徐妙锦白了徐膺绪一眼,没好气的嗔道:“你可真聪明!”徐膺绪一喜:“五妹也这么认为?”
徐妙锦无语道:“皇明祖训,非正嫡不立储,好,就算老爷子自己打自己的脸,将这话推翻,那么该立谁?”
“如果是藩王,除了皇二子秦王,谁还有资格?你觉得一個天天杀人,动不动暴虐的藩王,在老爷子心中,是个合格的帝王备选吗?你觉得朱椟能拎起来朱家江山吗?”徐膺绪语塞。
徐妙锦没好气的道:“你都不这么认为,你是不是觉得皇帝比你还傻?”
徐膺绪面色憋的通红:“说事就说事么,二哥不也是为徐家尽绵薄之力么?五妹你咋总腌臜我?”徐妙锦冷哼道:“你心里清楚!”

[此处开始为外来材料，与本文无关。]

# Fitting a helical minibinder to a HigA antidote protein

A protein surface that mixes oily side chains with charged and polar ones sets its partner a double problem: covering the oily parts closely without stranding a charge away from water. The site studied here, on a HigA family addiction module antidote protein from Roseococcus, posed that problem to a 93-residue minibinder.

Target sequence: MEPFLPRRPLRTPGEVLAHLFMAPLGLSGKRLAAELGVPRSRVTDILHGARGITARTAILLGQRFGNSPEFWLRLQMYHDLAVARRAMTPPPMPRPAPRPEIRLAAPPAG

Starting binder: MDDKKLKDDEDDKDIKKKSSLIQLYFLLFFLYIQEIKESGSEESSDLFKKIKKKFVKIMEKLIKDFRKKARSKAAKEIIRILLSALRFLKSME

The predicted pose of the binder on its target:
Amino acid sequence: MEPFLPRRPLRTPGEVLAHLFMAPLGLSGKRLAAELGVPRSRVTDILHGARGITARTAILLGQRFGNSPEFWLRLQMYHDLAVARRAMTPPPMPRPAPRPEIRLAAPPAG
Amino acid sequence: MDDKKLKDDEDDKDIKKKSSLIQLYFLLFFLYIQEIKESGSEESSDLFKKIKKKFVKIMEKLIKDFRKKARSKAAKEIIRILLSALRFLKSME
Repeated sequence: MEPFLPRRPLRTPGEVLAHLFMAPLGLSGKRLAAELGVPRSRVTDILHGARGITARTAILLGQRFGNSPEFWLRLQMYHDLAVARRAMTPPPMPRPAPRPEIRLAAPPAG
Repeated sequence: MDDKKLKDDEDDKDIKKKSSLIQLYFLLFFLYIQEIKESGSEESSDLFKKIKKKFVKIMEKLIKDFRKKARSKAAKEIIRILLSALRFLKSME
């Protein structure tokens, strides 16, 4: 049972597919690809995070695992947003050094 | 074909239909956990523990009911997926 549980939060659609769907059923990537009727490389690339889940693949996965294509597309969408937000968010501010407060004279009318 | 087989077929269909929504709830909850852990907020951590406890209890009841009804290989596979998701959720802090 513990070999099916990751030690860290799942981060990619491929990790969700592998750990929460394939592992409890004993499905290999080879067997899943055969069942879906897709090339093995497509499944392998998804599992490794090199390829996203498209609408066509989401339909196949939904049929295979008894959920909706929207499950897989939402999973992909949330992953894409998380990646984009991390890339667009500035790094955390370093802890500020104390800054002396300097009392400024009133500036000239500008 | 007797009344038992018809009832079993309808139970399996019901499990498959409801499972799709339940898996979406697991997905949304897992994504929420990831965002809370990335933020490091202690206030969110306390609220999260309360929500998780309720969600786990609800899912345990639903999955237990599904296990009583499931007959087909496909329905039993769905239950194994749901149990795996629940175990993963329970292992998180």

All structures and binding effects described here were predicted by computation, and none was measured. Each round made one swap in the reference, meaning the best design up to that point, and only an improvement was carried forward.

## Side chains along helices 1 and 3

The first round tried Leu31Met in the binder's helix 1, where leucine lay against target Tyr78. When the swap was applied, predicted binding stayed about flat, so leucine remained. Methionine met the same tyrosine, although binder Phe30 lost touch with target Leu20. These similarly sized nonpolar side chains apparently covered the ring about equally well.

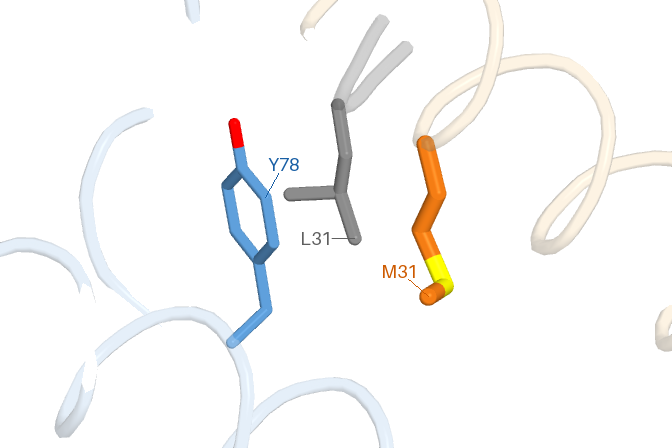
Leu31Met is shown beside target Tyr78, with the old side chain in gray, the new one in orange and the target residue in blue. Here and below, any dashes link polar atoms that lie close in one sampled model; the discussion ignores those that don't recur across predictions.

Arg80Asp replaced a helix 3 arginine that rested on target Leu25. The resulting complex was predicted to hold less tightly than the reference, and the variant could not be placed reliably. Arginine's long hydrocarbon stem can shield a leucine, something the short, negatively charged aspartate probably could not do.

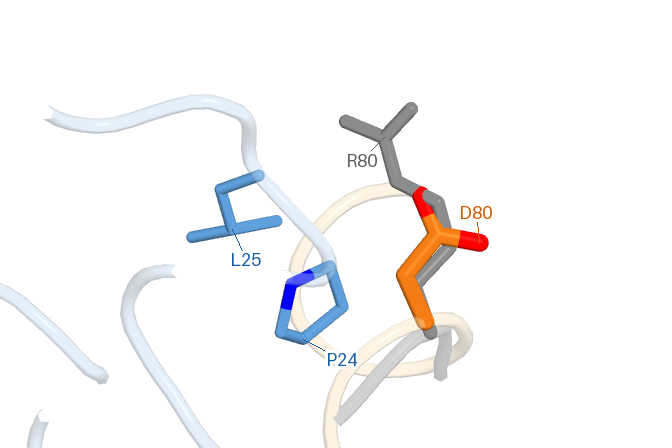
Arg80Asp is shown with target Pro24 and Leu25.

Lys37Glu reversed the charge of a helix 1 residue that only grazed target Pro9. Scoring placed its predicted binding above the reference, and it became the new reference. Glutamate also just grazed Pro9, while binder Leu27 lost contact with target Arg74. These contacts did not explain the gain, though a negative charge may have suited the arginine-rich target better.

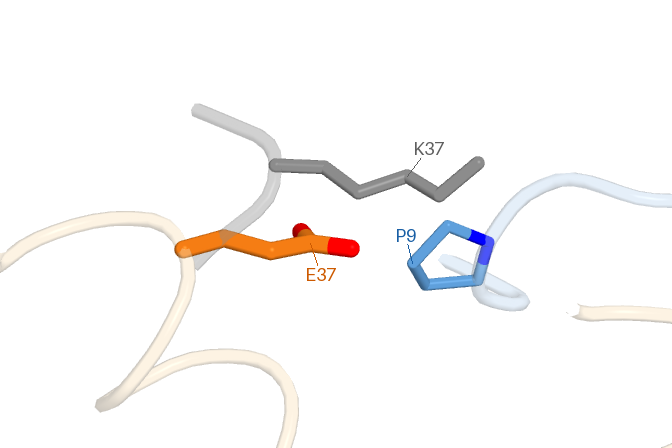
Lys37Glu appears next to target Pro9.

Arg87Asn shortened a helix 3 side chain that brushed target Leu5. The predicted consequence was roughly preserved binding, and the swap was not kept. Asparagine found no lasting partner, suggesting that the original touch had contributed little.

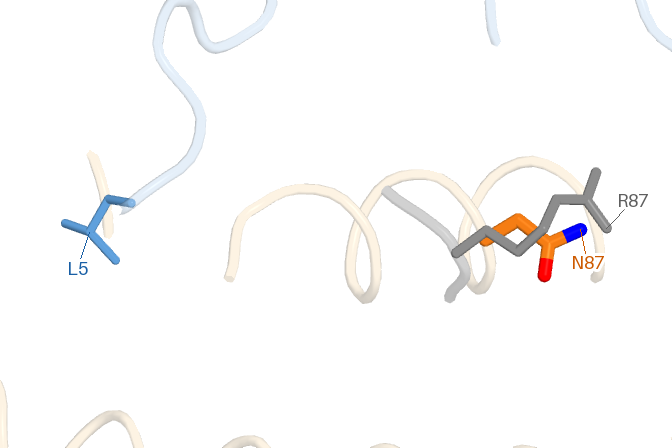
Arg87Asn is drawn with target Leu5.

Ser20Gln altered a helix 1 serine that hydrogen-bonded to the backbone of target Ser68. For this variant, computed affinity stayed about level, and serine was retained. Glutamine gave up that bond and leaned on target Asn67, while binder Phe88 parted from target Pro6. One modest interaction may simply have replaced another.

徐膺绪小声吁叹道:“女生外向啊,就得罪了一下,这仇就念念不忘啦?咋不也是怕委屈了你为你好么?”
徐辉祖压了压手,威严道:“好了,不说题外话,五妹你继续说。”
徐妙锦收拢思绪,继续道:“刚才该分析的都分析了,所以无论如何,徐家目前来说,都不容乐观,即便现在安稳,但也安稳不了几年。”“当大哥你确定了老爷子的意向之后,我徐家就要尽快准备做应对。”
徐辉祖点头:“没有问题,今年大哥会重点关注老爷子的立储意向,后面当何如?你且说怎么应对?”
徐妙锦面色变的无比凝重起来,看着徐家三兄弟一眼,道:“燕王回北平之后,不要和燕王有任何联系,切断一切联系!不要留下任何能让老爷子定罪的把柄!”徐辉祖点头,淡漠的看了徐膺绪和徐增寿一眼:“你两再自作聪明,我打断你们的狗腿!”两人讪讪笑着,连说不敢。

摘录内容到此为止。